• **Instructions for the task**
Your task is to copy each line of the material below that includes "model".

- - -

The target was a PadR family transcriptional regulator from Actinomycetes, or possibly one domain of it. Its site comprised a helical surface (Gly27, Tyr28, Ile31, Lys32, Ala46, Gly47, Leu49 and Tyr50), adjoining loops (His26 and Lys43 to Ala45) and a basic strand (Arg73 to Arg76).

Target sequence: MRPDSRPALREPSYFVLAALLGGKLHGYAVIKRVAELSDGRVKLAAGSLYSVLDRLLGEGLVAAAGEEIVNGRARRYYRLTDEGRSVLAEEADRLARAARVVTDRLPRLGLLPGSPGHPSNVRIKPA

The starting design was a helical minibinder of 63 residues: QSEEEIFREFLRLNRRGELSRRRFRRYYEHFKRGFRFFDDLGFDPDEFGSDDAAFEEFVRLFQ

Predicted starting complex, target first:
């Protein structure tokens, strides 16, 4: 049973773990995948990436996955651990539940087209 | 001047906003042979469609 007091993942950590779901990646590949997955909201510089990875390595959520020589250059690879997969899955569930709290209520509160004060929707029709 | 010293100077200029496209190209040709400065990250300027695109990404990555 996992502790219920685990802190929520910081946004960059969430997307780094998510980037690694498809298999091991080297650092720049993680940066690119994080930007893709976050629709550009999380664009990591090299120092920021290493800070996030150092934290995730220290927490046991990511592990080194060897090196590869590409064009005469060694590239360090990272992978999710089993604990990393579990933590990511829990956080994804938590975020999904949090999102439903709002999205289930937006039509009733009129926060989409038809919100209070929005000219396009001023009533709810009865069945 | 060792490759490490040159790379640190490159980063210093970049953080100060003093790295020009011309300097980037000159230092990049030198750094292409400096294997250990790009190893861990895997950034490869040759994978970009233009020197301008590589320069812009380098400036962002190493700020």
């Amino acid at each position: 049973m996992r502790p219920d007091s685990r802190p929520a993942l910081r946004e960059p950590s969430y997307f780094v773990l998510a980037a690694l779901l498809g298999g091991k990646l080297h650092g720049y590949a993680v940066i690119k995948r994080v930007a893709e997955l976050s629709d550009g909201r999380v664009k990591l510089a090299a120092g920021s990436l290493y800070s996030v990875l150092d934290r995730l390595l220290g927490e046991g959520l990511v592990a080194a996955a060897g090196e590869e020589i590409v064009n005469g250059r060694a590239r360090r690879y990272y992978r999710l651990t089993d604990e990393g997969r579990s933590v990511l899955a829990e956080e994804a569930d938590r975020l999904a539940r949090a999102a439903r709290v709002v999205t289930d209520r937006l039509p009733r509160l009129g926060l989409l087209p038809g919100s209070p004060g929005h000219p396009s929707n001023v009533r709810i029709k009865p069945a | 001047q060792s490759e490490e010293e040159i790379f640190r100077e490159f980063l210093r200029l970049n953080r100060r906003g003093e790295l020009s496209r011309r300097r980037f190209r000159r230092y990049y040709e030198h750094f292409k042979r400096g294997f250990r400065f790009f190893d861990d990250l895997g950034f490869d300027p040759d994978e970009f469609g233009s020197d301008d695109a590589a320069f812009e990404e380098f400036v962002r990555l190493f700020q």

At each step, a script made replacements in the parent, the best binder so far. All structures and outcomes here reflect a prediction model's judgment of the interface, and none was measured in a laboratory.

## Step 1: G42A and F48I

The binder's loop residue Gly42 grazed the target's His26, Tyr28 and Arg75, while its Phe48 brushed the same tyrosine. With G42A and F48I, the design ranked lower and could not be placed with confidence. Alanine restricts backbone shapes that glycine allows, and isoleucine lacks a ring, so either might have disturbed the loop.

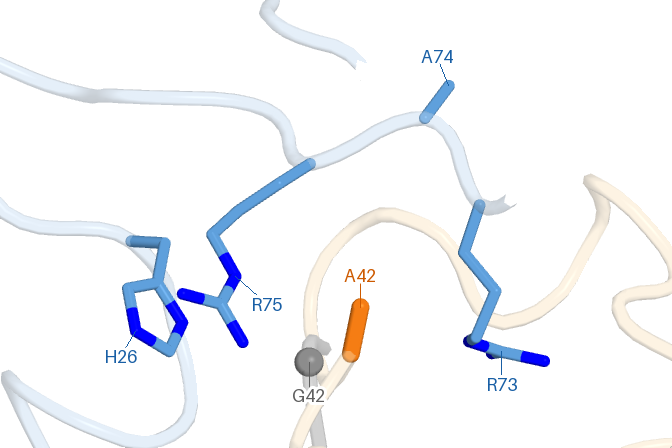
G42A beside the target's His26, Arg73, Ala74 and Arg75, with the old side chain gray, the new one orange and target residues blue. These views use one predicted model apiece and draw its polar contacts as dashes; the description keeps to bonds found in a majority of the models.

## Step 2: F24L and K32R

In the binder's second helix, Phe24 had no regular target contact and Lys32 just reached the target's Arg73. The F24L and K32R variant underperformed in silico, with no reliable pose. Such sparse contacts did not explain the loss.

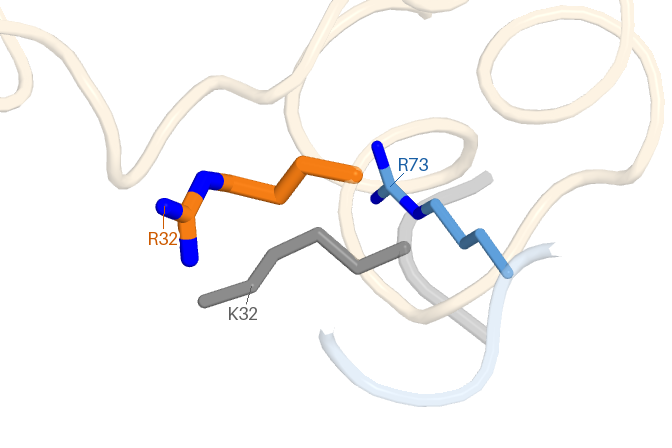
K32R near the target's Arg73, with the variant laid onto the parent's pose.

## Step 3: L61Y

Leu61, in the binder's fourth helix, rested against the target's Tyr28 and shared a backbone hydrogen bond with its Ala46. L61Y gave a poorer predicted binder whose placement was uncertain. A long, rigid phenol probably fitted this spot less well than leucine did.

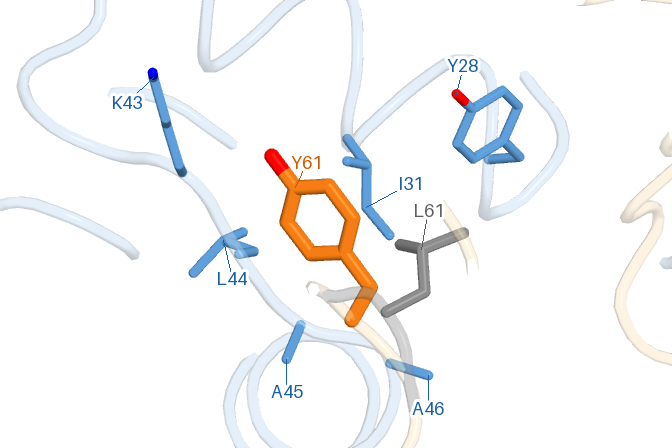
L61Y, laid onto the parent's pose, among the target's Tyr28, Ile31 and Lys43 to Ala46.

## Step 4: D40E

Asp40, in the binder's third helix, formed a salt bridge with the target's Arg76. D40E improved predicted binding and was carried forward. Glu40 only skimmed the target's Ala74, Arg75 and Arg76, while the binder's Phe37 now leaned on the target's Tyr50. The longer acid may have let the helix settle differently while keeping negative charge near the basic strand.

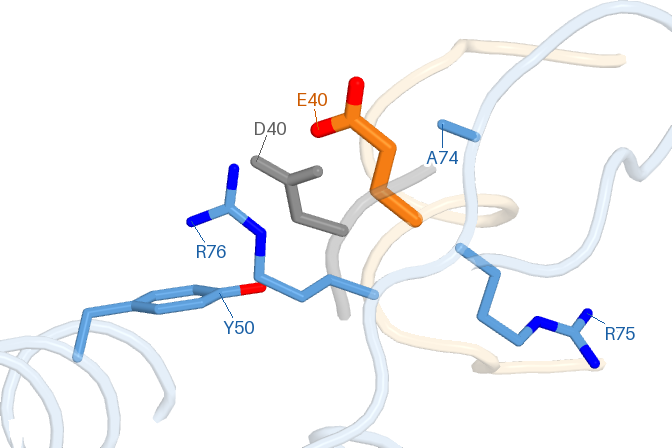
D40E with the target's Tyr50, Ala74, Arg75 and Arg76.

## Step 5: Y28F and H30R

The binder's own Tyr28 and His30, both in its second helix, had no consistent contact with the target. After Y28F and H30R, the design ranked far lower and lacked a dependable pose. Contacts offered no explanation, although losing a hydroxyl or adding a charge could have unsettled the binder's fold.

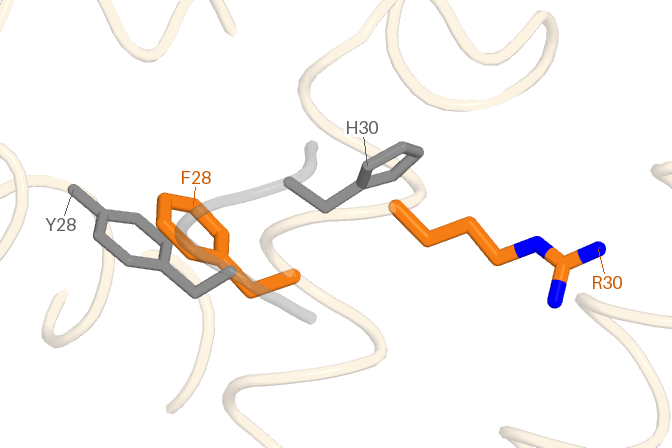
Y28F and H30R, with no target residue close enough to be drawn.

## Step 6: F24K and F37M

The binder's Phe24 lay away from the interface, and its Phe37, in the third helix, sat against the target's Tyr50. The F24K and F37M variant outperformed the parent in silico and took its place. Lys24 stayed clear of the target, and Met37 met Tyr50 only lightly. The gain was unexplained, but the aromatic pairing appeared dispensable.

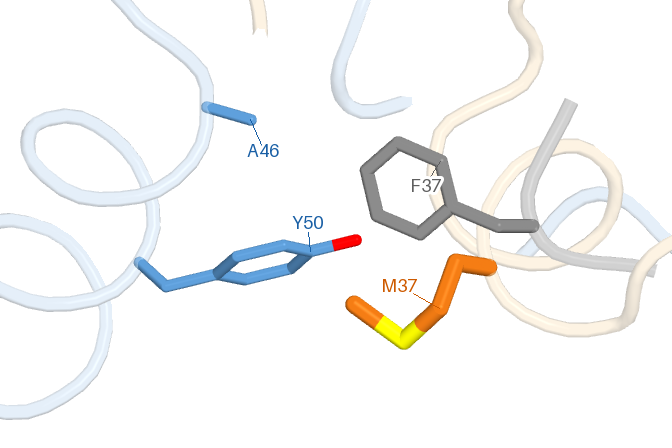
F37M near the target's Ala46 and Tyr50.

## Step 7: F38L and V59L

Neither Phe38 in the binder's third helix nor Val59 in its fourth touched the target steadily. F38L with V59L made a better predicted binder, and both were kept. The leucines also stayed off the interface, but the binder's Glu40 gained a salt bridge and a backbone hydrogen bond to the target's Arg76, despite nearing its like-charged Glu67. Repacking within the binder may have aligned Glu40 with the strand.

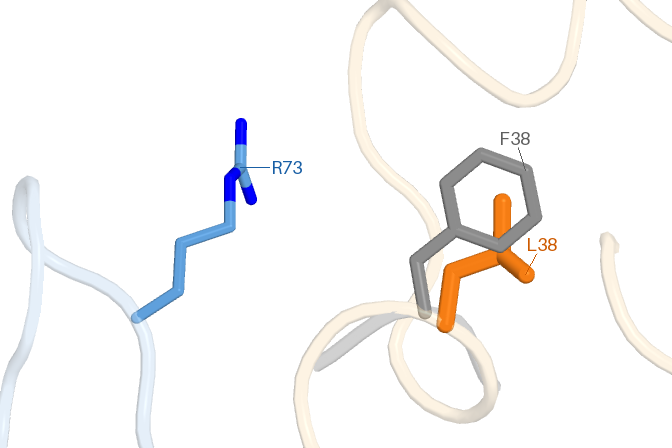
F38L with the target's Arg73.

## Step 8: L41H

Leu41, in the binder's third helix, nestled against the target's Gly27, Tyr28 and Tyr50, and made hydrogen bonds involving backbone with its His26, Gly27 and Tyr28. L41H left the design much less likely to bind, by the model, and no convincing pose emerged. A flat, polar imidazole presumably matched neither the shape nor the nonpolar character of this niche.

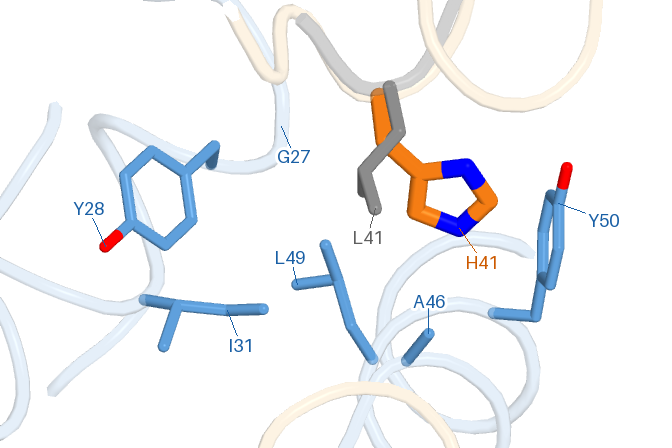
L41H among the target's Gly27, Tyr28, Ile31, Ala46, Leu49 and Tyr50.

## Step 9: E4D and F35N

- - -

• **Answer to this problem**
At each step, a script made replacements in the parent, the best binder so far. All structures and outcomes here reflect a prediction model's judgment of the interface, and none was measured in a laboratory.
G42A beside the target's His26, Arg73, Ala74 and Arg75, with the old side chain gray, the new one orange and target residues blue. These views use one predicted model apiece and draw its polar contacts as dashes; the description keeps to bonds found in a majority of the models.
Leu41, in the binder's third helix, nestled against the target's Gly27, Tyr28 and Tyr50, and made hydrogen bonds involving backbone with its His26, Gly27 and Tyr28. L41H left the design much less likely to bind, by the model, and no convincing pose emerged. A flat, polar imidazole presumably matched neither the shape nor the nonpolar character of this niche.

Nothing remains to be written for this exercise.